К вечеру поднялась метель, я видел, как вьюжный прибой хлещет в оконное стекло. Если сначала за окном потемнело, ненастье только надвигалось, то потом, когда запуржило и метель со всей силой обрушилась на гостиницу, стало вдруг совсем светло, всё вокруг забелило снегом. Я раскрыл газету и стал читать про людей, которые чего-то требовали, про людей, которые что-то знали, и про тех, которые ничего не требовали и не знали, про затонувшие города, про небесные тела, движущиеся уже не так далеко от нас.

Хозяйка была дома, обе дочки корпели над домашним заданием на кухне.

Живодер в это время, наверное, делает свой обход, а инженер подает свои команды над стремниной реки.

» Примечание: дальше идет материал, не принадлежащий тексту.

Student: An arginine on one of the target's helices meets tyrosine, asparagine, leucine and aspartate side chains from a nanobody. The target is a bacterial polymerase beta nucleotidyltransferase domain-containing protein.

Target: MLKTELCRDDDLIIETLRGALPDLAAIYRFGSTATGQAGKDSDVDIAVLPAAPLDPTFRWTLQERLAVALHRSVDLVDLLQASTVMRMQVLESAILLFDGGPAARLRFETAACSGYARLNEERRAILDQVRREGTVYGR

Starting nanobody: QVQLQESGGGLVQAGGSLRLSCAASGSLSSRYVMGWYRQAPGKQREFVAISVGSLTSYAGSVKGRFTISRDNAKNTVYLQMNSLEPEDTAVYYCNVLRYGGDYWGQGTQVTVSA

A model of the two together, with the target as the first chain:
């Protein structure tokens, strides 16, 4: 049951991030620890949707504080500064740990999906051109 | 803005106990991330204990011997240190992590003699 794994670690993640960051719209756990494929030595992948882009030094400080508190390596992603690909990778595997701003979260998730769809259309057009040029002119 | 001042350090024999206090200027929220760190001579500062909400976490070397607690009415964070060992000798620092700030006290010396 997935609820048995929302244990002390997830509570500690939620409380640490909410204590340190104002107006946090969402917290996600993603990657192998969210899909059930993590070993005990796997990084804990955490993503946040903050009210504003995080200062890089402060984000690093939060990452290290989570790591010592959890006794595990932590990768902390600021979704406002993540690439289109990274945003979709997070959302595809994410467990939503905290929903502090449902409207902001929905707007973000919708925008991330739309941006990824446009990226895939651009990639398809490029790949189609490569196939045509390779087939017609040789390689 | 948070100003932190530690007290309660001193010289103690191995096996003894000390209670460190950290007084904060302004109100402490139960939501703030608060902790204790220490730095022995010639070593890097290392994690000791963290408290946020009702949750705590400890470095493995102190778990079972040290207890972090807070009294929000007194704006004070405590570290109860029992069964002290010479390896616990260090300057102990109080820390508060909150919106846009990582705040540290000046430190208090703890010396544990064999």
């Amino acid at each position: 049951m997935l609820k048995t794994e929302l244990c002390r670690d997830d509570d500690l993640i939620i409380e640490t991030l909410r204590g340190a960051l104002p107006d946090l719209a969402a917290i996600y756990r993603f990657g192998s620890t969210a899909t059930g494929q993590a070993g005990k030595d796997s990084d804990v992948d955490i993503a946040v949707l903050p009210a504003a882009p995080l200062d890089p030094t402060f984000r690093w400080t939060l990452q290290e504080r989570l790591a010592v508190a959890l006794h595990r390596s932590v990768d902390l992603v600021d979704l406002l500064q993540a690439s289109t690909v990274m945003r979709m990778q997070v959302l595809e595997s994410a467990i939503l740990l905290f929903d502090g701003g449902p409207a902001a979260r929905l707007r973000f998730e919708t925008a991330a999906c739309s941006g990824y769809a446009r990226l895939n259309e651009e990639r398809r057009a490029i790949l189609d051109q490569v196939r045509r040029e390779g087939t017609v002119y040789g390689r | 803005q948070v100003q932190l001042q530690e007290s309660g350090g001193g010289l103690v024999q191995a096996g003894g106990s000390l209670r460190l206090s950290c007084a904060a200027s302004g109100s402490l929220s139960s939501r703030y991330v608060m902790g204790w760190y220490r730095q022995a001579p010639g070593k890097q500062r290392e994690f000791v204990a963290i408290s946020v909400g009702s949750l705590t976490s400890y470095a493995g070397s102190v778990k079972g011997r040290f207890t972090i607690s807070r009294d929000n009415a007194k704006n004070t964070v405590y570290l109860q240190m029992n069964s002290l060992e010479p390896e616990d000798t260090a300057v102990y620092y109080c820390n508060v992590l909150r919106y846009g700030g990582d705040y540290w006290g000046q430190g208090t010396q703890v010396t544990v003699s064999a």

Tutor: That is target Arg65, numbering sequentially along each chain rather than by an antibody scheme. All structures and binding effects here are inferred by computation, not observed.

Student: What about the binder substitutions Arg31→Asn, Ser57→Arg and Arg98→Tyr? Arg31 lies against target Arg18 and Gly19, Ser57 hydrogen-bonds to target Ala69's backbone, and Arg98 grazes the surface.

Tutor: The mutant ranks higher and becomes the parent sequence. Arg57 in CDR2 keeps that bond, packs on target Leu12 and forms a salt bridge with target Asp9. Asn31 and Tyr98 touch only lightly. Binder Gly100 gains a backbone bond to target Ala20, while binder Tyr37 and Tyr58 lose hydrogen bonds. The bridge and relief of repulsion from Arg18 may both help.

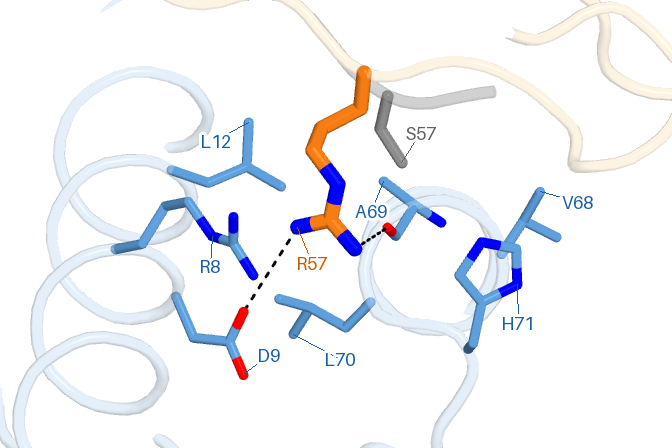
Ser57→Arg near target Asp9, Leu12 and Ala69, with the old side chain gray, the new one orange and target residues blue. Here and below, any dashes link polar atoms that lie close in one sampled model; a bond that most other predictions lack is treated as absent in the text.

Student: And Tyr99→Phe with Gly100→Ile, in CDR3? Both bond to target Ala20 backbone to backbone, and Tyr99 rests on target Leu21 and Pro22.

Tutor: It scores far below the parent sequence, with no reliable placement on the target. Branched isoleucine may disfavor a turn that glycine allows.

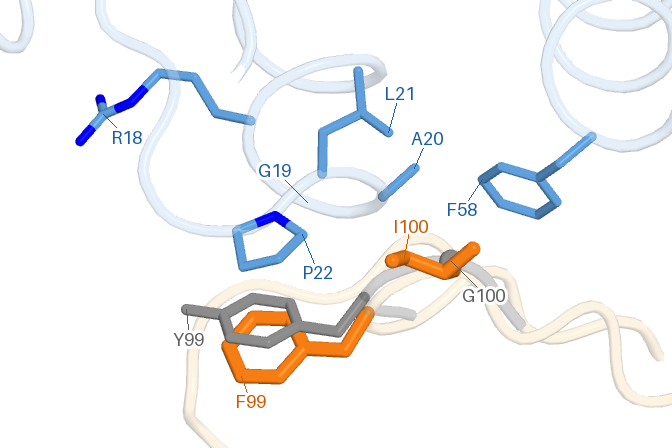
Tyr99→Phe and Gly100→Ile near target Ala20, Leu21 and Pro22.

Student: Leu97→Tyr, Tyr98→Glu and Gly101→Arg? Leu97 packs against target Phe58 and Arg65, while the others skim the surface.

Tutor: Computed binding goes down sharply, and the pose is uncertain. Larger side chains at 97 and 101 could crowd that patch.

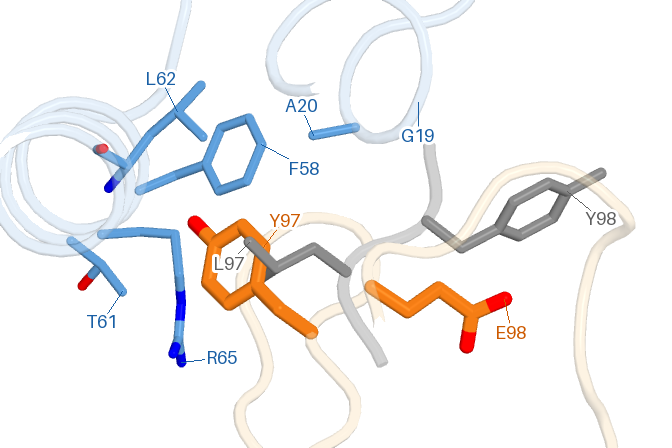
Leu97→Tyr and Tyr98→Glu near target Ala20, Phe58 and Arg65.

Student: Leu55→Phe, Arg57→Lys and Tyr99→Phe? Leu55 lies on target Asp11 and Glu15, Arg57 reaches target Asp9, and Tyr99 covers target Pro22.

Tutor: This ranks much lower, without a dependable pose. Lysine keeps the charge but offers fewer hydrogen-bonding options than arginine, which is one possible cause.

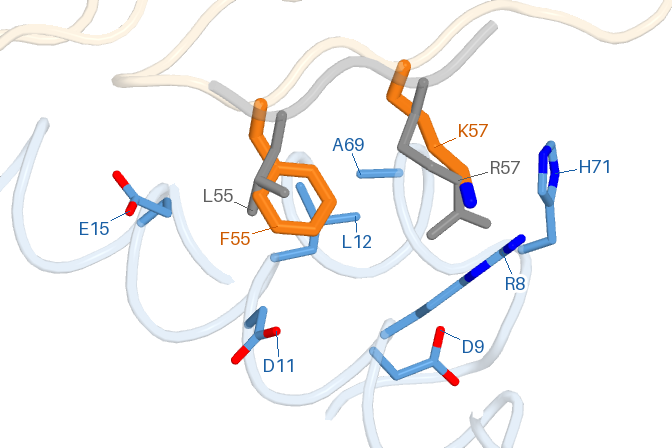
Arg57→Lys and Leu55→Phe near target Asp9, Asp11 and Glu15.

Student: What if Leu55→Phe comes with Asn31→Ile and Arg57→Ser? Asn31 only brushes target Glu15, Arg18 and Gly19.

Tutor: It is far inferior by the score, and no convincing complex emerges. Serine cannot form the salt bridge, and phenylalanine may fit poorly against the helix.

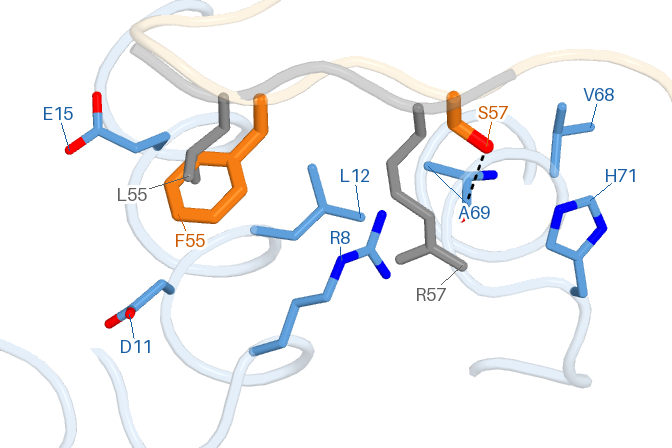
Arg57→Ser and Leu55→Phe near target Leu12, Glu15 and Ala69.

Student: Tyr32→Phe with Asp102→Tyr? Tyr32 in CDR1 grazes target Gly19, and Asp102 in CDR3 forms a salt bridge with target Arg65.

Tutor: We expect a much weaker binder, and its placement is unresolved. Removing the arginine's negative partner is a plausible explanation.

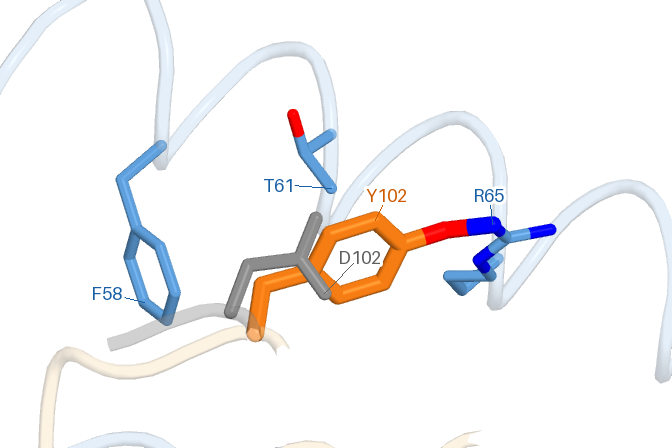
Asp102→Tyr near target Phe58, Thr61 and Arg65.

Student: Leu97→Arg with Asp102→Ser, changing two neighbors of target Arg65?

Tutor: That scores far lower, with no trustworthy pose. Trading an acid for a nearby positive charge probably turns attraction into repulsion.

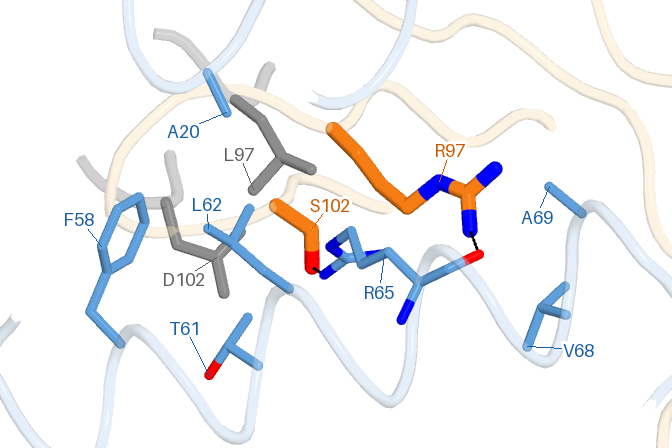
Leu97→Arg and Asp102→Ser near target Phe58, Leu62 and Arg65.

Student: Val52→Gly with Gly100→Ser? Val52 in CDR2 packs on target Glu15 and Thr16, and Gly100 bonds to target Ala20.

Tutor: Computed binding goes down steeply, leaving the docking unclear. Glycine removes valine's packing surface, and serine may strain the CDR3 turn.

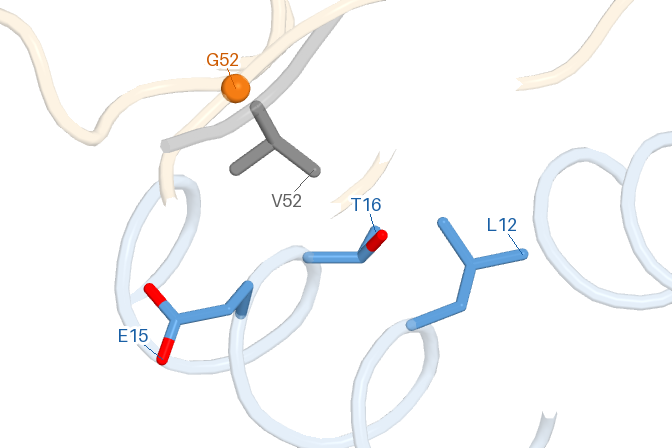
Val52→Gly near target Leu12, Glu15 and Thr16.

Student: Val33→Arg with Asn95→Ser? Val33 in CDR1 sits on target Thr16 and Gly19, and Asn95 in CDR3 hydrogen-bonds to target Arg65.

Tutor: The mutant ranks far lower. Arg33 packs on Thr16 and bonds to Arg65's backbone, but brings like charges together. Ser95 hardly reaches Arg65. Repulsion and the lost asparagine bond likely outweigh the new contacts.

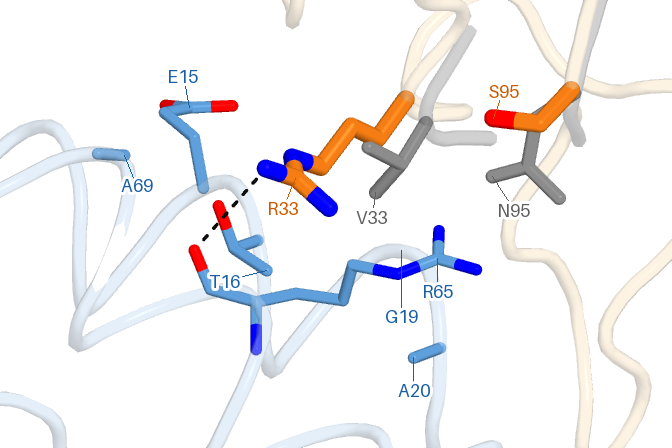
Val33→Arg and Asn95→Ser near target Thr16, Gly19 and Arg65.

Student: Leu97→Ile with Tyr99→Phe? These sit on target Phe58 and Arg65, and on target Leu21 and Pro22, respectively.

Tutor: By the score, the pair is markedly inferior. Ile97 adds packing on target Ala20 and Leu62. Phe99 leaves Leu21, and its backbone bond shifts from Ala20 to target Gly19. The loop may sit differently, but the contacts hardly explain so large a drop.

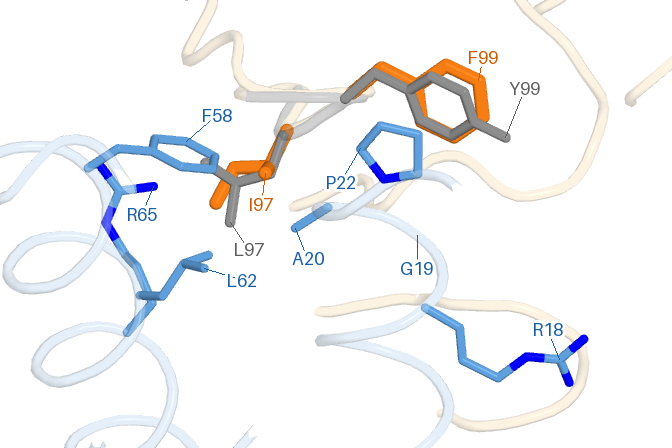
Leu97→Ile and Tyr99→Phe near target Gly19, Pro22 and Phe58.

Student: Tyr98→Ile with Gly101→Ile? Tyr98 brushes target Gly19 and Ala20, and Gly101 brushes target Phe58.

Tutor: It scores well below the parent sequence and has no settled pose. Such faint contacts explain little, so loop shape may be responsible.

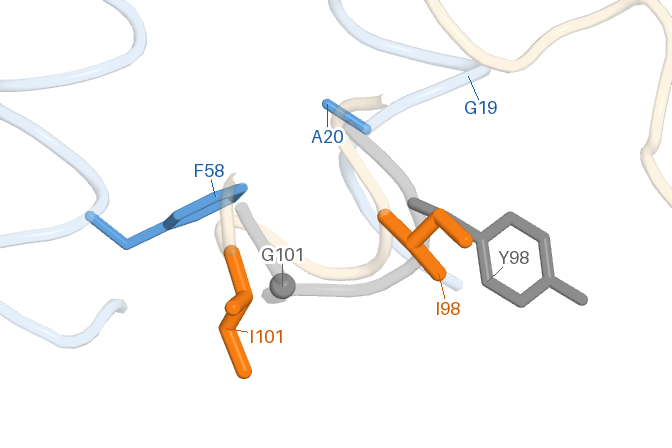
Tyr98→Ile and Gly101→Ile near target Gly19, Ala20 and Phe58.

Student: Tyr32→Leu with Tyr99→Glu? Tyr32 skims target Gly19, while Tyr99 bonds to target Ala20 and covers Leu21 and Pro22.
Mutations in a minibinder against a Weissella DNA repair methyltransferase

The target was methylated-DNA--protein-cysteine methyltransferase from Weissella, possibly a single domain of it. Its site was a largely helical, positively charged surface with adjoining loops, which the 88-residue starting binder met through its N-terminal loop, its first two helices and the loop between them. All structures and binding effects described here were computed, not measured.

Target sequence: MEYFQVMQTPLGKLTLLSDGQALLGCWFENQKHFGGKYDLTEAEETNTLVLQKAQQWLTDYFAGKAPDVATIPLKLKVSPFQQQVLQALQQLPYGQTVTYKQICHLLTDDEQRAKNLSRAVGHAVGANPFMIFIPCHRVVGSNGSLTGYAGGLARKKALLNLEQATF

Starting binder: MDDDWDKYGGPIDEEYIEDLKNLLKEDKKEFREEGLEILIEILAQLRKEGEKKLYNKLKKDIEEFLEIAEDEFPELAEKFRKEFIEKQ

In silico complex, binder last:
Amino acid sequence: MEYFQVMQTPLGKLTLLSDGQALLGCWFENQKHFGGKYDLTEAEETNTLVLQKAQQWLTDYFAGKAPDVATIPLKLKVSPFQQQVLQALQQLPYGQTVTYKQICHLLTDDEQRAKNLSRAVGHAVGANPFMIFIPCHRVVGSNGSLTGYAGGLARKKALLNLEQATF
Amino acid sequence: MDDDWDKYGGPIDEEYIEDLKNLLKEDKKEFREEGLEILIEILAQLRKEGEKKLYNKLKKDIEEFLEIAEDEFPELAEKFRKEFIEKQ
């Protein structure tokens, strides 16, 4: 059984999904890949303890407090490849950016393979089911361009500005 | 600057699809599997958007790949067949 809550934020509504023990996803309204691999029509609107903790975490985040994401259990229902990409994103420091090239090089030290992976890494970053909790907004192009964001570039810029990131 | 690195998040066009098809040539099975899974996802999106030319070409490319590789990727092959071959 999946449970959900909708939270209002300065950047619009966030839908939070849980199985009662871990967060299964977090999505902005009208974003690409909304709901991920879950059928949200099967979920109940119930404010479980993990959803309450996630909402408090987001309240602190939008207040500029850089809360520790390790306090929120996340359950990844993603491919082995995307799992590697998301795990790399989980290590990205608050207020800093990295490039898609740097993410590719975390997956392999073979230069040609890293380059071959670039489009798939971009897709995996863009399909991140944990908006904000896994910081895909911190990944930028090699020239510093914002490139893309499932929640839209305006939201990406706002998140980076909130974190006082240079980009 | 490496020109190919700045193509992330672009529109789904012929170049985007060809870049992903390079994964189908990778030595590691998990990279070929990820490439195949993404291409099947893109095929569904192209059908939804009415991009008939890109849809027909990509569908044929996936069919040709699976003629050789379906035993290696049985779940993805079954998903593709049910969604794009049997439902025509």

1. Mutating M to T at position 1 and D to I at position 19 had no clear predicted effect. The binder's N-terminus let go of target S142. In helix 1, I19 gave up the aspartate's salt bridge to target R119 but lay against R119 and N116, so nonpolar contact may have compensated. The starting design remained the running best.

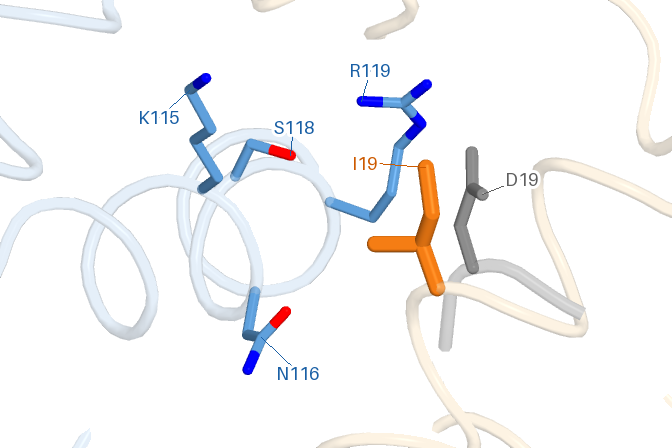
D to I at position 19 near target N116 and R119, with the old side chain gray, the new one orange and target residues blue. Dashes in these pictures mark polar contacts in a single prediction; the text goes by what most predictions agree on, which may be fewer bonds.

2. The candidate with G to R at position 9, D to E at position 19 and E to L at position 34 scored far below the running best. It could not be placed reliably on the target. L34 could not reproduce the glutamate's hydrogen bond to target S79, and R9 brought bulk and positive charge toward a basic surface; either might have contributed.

Священник сидит, поди, у себя в усадьбе, мясник — в потемках своей бойни.

Сапожник большим пальцем разглаживает шов.

Учитель задергивает занавески и испытывает страх.

Они все боятся. Мне вспомнился Шварцах.

Я вдруг перемещаюсь в операционный зал. Одну за другой приподнимаю мертвые головы. Спускаюсь на лифте в подвал за парой костылей и поднимаюсь вновь на четвертый этаж, где их ждет один из больных.

Я думаю о матери. Она будет недоумевать: почему же он не пишет? Все они будут задаваться этим вопросом. Не могу я никому писать. Даже ассистенту!

Я опять смотрю в окно и ничего не вижу. Такая сумасшедшая вьюга.

Потом слышу голоса у входа в гостиницу. Это первые посетители из рабочих, они отряхиваются и сбивают снег с сапог, да так, что дом дрожит.

Но спускаться к ужину еще рано. По голосам, доносящимся снизу, я могу составить представление об их обладателях, я вижу лица, некоторые представляются смутно, за голосами я не вижу людей.

Я читаю Генри Джеймса и даже не понимаю, о чем, собственно, прочитал, помнится, какие-то женщины шли за гробом, какой-то поезд, город в руинах, всё это где-то в Англии. Шум, сопровождающий появление посетителей, переливается в зал. Он становится каким-то ватным. Распахивается и хлопает о косяк дверь. Потом что-то глухо гремит, наверное, бочки вкатывают. Бодрый мужской хохот — несколько мужчин моются на кухне, а хозяйка держит над ними кувшин с водой и подает полотенце. Вьюга не утихает. Я поднимаюсь и иду вниз.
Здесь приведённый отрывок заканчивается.